You got mostly C’s: You suffer from hyperconnection!

  • Le Fur’s analysis: Your screens and smartphones are always on and within reach. Your digital bubble might be too comfortable, but what’s behind this over-the-top behavior? Several hyperconnected profiles fall into this category. The most frequent are the “digital refuge” (your screen protects you from the hostility of the real world); the “digital power” (your control tower allows you to control and/or command); and the “digital pleasure” (your digital life is fun and exciting). In any case, you need to rebalance your screen consumption.

  • The expert’s advice: To avoid using your phone as a “digital refuge”, take advantage of coffee breaks to meet up with your colleagues and go out and get some fresh air during lunchtime.
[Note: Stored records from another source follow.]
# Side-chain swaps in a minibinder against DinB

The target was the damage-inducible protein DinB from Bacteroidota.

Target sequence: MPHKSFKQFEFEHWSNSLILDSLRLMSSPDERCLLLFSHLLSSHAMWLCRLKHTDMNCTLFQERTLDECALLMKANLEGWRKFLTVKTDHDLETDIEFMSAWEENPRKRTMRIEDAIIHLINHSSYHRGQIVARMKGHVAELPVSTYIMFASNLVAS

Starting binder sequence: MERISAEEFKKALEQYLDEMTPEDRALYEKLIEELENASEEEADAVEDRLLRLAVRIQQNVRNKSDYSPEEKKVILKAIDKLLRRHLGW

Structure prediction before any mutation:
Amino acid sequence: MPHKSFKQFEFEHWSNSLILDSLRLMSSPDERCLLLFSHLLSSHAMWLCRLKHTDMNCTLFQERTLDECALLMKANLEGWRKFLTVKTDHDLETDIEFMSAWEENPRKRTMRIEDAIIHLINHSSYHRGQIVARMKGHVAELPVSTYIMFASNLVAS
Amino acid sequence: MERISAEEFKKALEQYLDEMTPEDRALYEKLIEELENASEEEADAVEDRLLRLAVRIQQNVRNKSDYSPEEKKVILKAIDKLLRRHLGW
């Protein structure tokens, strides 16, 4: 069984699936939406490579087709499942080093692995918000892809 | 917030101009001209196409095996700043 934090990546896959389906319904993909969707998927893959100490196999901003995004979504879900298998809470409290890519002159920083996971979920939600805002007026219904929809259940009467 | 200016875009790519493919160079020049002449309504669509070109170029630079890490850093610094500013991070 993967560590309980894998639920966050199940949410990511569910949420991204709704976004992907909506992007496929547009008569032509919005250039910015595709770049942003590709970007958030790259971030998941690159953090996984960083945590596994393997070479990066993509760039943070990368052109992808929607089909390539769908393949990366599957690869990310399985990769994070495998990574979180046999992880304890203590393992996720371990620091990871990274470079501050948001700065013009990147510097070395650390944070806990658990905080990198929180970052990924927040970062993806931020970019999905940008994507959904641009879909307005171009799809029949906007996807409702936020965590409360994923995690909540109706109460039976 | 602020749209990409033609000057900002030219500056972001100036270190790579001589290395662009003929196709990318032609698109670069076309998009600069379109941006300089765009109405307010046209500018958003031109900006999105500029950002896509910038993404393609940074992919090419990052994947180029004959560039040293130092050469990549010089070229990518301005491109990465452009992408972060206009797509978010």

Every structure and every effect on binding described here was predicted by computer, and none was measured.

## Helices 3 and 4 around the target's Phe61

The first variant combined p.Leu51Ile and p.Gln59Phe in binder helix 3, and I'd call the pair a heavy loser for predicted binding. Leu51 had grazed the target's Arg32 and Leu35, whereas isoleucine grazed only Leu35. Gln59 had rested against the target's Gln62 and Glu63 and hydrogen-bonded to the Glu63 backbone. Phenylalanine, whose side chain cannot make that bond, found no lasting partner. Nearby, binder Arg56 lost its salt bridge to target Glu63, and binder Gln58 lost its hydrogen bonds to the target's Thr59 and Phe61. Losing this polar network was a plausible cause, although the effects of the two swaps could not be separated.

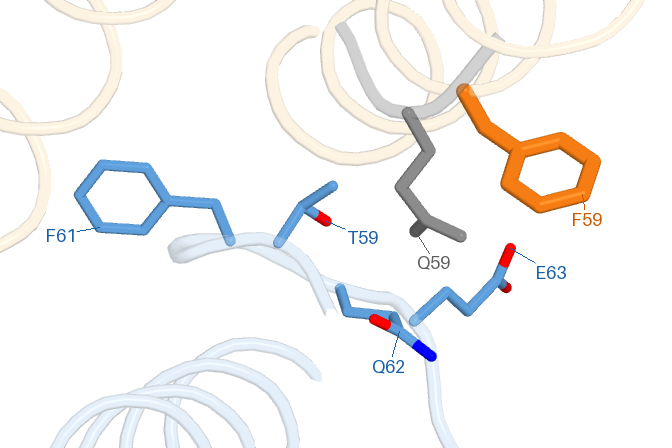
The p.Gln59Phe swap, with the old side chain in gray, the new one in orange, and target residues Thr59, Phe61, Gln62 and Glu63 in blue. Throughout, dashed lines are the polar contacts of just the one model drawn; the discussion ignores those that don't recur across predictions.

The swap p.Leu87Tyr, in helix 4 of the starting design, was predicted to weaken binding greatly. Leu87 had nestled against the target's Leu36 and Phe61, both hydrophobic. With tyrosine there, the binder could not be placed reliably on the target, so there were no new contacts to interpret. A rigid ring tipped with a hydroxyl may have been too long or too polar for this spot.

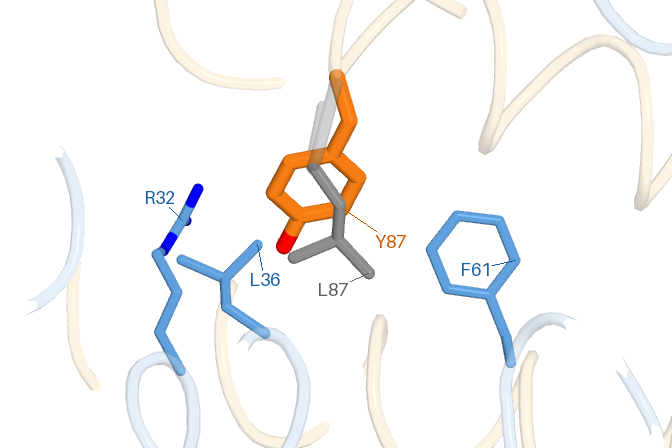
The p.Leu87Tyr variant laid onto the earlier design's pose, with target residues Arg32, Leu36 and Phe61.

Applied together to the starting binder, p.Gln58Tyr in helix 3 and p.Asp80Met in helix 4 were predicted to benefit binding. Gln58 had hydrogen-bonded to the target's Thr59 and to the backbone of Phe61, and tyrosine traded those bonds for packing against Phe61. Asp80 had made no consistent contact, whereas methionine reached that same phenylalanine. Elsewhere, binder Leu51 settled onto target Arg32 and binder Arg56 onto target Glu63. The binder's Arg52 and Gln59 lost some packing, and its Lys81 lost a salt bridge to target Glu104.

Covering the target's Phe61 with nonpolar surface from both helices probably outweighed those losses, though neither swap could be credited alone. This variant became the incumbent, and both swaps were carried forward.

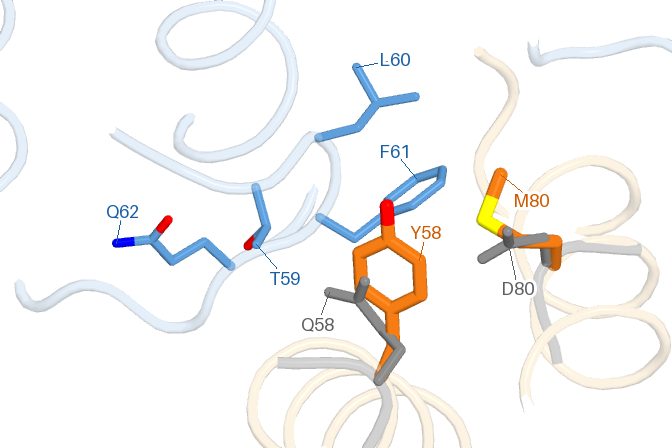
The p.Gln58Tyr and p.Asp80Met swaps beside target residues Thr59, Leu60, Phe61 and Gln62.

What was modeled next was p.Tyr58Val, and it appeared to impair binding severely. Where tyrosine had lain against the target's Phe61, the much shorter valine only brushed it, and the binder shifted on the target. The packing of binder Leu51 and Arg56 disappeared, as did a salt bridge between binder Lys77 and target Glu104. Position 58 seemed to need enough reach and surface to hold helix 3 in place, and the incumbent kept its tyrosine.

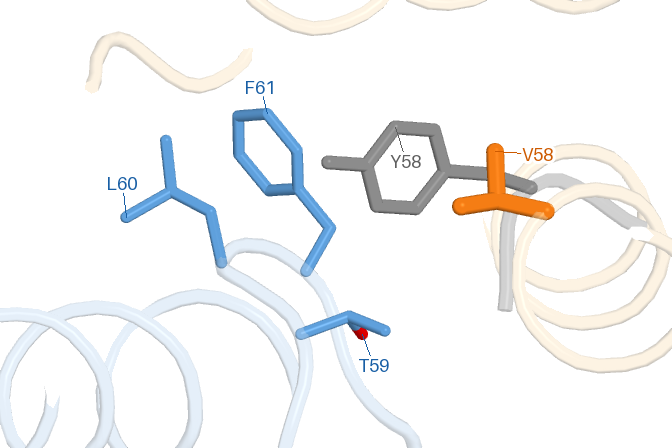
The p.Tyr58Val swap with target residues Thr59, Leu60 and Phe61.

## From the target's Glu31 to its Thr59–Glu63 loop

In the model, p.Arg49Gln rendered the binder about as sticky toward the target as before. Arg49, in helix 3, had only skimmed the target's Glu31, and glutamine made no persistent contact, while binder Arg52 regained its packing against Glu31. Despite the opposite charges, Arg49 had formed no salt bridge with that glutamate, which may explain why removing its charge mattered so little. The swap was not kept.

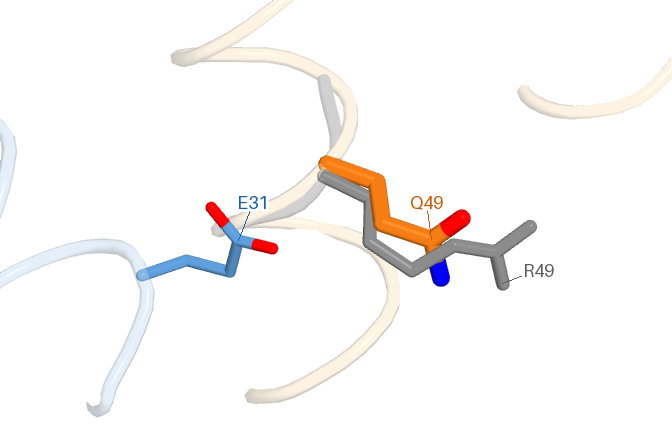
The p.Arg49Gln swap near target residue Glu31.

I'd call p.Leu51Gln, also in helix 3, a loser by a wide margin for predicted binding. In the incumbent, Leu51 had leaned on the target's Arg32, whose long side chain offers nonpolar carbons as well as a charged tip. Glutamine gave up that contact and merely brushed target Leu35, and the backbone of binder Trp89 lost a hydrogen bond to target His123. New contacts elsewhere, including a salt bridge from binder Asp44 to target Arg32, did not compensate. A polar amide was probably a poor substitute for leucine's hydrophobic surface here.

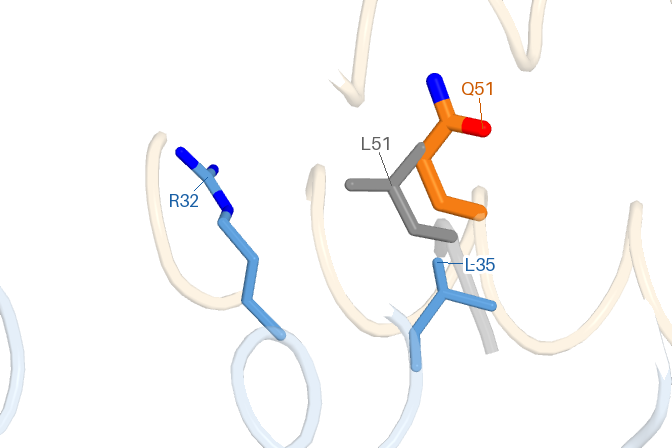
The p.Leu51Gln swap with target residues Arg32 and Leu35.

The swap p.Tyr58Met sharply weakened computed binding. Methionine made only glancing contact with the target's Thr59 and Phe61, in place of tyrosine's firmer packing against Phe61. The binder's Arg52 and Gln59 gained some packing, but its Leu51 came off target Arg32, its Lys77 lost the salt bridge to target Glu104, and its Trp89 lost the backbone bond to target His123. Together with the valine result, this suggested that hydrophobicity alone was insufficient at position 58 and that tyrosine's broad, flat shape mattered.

Does the “digital power” profile sound like you? Pick up your phone, but this time to set up informal meetings. As for “digital pleasure” profiles, say yes to all the opportunities for outings that sound good to you and use them to meet new people.

At work, sprinkle your days with pleasant rituals that are soothing (meditation, stretching, etc) or stimulating (laughing, games, coffee breaks, etc) to enjoy life offline and thus protect your body from a sedentary lifestyle. Outside of working hours, take back control of your life. It is important to understand the idea that you should not be connected everywhere and at all times in your life. Digital objects can quickly become addictive and make you forget everything you liked to do before they came into your life. Try to rediscover what and who you like in life, and your efforts will be rewarded with good times.

NB: This is not a science-based assessment. It was designed by Thierry Le Fur, an expert in digital and addictive behaviors, and specialist in health issues, and quality of life at work, to raise awareness about hyperconnection in the world of work.